§ What to work on:
Exactly the lines below from the line with "With E46K, in" through the line with "N62W near the" must make up the answer, both ends included and pictures left out.

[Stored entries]
BEGIN
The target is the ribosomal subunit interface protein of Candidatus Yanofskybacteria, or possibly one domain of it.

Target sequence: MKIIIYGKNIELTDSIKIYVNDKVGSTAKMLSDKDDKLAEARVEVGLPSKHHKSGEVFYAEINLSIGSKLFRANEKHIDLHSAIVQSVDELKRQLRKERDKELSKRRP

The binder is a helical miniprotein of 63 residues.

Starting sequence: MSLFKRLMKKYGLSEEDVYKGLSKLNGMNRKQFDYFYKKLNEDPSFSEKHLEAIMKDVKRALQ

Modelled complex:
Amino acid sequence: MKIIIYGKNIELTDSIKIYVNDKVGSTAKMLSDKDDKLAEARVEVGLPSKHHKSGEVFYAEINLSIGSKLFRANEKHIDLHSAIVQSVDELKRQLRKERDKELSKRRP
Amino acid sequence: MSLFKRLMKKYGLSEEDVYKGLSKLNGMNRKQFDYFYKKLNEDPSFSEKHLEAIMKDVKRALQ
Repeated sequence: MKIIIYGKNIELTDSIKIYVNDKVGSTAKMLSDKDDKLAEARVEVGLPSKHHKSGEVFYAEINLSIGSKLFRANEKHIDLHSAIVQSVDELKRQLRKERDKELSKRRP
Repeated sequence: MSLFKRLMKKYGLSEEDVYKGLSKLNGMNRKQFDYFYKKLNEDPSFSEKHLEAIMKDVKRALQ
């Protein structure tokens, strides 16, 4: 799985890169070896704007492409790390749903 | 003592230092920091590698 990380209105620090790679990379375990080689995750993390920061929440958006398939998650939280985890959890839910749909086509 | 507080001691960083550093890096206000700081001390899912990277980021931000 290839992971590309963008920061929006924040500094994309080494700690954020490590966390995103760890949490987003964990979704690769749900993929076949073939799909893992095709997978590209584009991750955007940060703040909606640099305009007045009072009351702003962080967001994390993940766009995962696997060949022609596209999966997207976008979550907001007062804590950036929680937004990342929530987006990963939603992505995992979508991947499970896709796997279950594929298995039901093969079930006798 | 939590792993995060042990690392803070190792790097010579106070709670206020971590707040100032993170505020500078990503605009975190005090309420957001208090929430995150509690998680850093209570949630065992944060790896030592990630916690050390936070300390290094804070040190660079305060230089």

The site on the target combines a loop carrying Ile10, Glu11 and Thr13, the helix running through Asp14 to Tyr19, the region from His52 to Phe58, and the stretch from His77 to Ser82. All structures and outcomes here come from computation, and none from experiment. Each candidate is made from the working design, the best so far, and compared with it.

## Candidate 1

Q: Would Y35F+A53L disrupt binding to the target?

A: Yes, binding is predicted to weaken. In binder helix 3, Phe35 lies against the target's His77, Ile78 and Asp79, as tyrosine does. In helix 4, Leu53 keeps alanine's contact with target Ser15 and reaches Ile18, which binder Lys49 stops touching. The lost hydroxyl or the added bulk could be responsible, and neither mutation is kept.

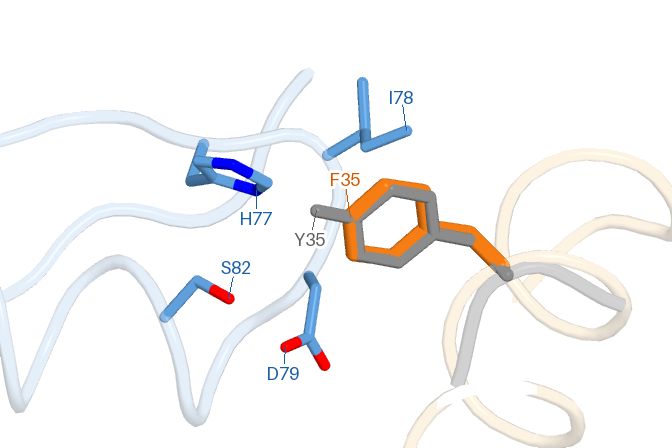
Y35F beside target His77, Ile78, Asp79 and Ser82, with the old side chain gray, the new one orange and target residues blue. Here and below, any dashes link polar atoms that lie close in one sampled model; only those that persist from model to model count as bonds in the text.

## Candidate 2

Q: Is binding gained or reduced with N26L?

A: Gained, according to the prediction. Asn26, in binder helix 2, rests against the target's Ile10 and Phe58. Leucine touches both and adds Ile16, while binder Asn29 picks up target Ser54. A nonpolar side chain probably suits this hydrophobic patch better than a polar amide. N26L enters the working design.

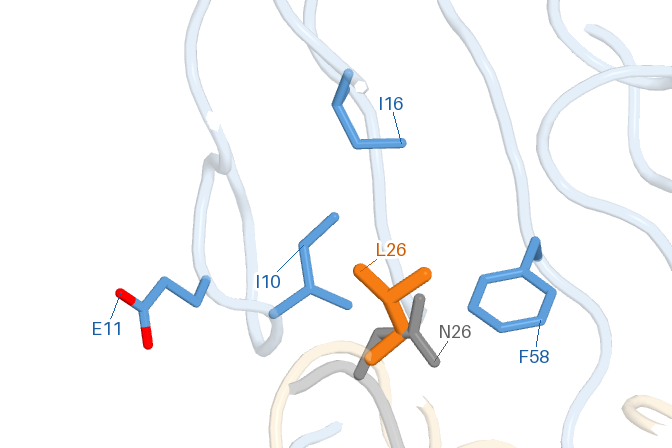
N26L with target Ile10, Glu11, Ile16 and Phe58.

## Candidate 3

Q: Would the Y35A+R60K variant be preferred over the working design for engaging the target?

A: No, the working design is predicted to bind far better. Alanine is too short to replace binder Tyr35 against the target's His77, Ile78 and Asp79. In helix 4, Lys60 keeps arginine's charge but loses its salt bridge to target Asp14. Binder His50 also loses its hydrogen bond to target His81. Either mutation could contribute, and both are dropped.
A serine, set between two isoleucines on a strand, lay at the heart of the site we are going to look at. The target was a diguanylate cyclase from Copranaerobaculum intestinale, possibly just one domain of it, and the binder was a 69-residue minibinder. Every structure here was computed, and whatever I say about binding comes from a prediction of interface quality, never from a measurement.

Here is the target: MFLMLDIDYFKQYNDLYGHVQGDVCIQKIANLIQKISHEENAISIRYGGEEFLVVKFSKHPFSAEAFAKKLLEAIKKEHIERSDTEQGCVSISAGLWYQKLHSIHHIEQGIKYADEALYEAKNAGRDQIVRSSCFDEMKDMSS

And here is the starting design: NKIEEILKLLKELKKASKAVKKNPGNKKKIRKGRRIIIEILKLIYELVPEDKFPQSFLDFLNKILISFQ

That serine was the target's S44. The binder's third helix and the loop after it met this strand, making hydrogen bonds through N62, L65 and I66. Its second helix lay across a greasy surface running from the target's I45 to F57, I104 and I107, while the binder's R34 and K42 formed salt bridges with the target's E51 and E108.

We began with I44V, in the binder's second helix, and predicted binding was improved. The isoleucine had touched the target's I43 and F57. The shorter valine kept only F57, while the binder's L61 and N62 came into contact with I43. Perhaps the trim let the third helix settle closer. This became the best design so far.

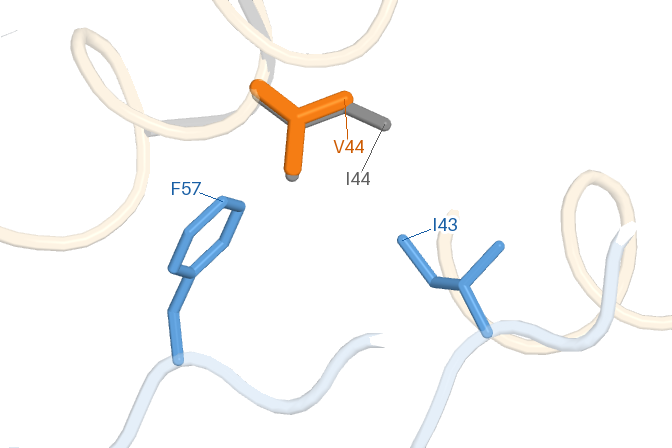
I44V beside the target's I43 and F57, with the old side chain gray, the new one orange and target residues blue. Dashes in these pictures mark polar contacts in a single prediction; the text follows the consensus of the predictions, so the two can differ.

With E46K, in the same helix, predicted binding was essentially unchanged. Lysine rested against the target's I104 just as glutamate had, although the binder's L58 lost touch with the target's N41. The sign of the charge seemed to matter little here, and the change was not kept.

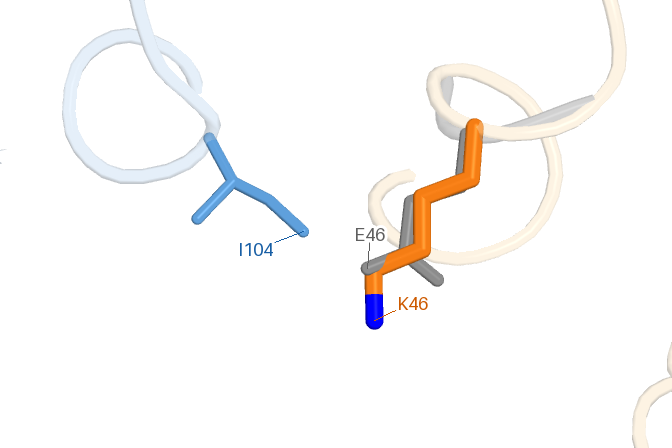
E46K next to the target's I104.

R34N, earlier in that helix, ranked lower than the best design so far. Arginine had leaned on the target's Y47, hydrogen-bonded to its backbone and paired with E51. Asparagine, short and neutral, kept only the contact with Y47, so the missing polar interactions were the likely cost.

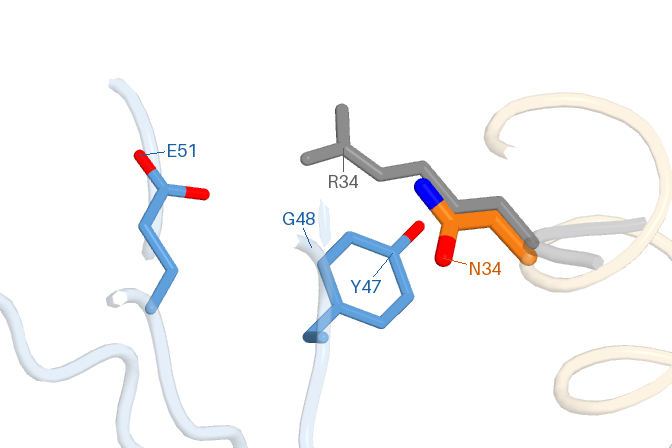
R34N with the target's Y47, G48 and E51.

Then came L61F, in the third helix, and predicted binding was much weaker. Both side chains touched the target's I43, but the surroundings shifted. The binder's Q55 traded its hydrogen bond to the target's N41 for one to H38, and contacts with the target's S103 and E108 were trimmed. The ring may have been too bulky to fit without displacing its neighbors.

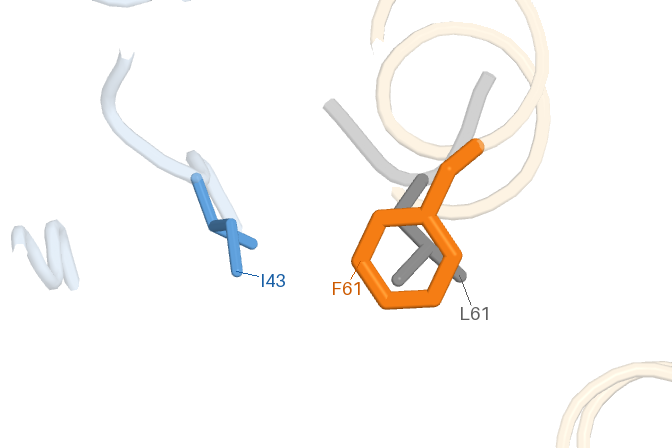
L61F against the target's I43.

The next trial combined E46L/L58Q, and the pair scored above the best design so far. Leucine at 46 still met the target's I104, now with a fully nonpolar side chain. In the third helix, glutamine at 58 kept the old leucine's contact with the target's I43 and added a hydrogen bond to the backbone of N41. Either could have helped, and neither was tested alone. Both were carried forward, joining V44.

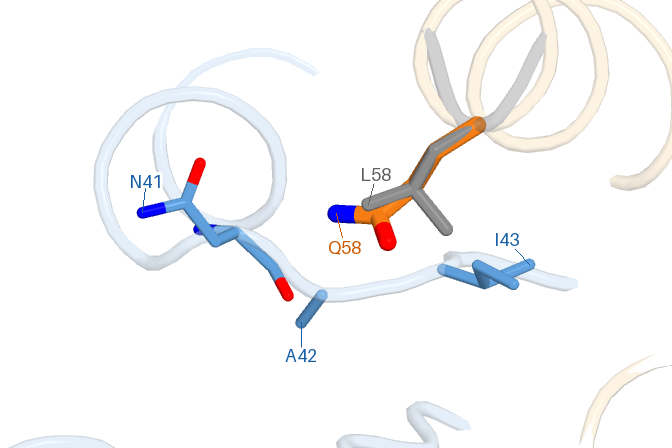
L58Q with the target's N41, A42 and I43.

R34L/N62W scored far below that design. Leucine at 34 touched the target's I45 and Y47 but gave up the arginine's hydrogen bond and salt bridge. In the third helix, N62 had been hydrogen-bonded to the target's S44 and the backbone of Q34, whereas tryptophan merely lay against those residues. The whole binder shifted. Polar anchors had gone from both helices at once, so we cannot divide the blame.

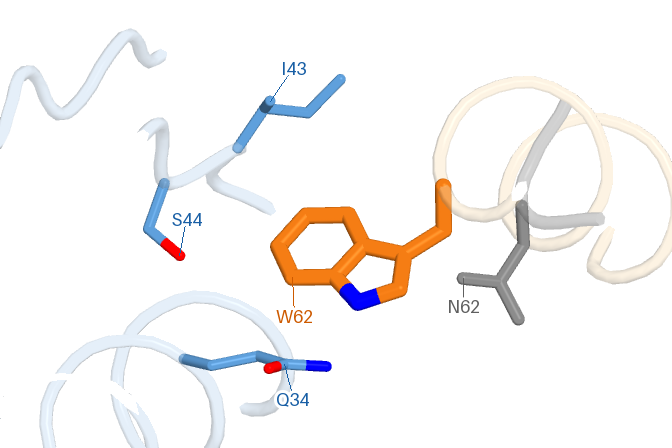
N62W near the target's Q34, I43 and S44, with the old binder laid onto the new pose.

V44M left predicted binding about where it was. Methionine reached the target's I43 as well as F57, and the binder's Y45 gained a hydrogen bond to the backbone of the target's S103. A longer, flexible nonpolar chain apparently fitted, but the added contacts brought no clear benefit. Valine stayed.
END
BEGIN
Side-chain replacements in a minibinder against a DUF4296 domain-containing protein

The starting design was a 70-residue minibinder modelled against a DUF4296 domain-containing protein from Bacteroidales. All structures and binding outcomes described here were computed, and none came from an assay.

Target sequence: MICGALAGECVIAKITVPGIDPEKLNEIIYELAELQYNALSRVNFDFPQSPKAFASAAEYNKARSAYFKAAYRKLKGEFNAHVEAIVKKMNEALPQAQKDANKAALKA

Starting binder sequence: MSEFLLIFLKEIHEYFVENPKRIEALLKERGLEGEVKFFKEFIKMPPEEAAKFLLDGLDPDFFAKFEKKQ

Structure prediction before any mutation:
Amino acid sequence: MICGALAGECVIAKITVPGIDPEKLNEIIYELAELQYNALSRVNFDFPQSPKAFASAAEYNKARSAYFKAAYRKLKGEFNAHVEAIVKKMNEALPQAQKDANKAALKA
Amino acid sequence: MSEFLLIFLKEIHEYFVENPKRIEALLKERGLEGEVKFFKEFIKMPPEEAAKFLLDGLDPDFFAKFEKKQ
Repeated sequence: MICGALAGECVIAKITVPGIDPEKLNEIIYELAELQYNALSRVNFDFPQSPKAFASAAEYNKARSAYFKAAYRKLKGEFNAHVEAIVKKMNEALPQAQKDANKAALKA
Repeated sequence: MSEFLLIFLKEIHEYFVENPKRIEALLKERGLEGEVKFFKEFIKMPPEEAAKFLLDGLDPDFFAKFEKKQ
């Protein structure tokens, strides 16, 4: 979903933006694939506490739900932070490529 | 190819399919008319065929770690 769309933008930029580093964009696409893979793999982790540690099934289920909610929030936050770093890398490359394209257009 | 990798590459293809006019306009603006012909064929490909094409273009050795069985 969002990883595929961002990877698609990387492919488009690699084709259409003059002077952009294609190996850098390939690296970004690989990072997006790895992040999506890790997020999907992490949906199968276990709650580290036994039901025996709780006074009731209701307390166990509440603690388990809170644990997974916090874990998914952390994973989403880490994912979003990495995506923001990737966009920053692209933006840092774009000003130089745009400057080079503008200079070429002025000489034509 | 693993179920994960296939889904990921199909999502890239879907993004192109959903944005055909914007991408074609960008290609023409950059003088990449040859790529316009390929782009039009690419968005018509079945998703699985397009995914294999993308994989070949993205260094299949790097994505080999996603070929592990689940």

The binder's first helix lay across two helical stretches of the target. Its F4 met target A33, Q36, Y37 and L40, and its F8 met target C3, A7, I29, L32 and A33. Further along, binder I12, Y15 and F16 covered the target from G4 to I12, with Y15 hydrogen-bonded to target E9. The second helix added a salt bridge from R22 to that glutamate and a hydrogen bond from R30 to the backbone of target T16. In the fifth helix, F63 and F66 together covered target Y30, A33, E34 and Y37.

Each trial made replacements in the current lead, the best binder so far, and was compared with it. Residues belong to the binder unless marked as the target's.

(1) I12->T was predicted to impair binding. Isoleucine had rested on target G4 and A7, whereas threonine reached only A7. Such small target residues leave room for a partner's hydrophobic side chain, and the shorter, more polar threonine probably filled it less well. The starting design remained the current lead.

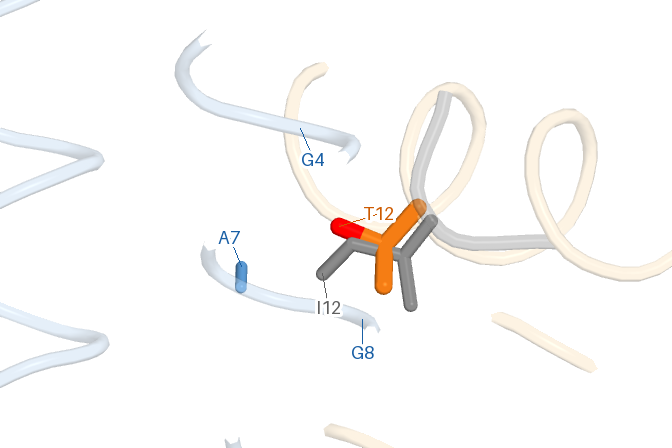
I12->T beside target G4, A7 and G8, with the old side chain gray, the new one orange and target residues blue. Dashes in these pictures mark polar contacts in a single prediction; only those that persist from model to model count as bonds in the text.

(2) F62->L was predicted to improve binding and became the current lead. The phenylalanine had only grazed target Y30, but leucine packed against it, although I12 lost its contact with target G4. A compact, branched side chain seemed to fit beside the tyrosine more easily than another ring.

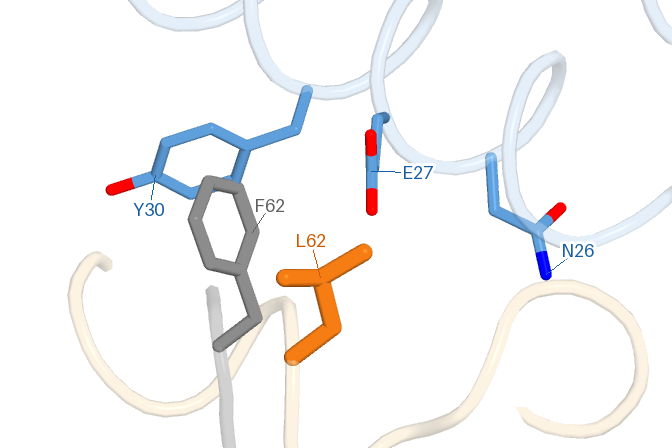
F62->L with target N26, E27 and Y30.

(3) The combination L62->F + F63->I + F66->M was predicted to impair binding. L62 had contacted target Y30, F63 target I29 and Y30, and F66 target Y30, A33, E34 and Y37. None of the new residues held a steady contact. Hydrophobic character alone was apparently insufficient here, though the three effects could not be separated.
END
§ Exercise response:
With E46K, in the same helix, predicted binding was essentially unchanged. Lysine rested against the target's I104 just as glutamate had, although the binder's L58 lost touch with the target's N41. The sign of the charge seemed to matter little here, and the change was not kept.

E46K next to the target's I104.

R34N, earlier in that helix, ranked lower than the best design so far. Arginine had leaned on the target's Y47, hydrogen-bonded to its backbone and paired with E51. Asparagine, short and neutral, kept only the contact with Y47, so the missing polar interactions were the likely cost.

R34N with the target's Y47, G48 and E51.

Then came L61F, in the third helix, and predicted binding was much weaker. Both side chains touched the target's I43, but the surroundings shifted. The binder's Q55 traded its hydrogen bond to the target's N41 for one to H38, and contacts with the target's S103 and E108 were trimmed. The ring may have been too bulky to fit without displacing its neighbors.

L61F against the target's I43.

The next trial combined E46L/L58Q, and the pair scored above the best design so far. Leucine at 46 still met the target's I104, now with a fully nonpolar side chain. In the third helix, glutamine at 58 kept the old leucine's contact with the target's I43 and added a hydrogen bond to the backbone of N41. Either could have helped, and neither was tested alone. Both were carried forward, joining V44.

L58Q with the target's N41, A42 and I43.

R34L/N62W scored far below that design. Leucine at 34 touched the target's I45 and Y47 but gave up the arginine's hydrogen bond and salt bridge. In the third helix, N62 had been hydrogen-bonded to the target's S44 and the backbone of Q34, whereas tryptophan merely lay against those residues. The whole binder shifted. Polar anchors had gone from both helices at once, so we cannot divide the blame.

N62W near the target's Q34, I43 and S44, with the old binder laid onto the new pose.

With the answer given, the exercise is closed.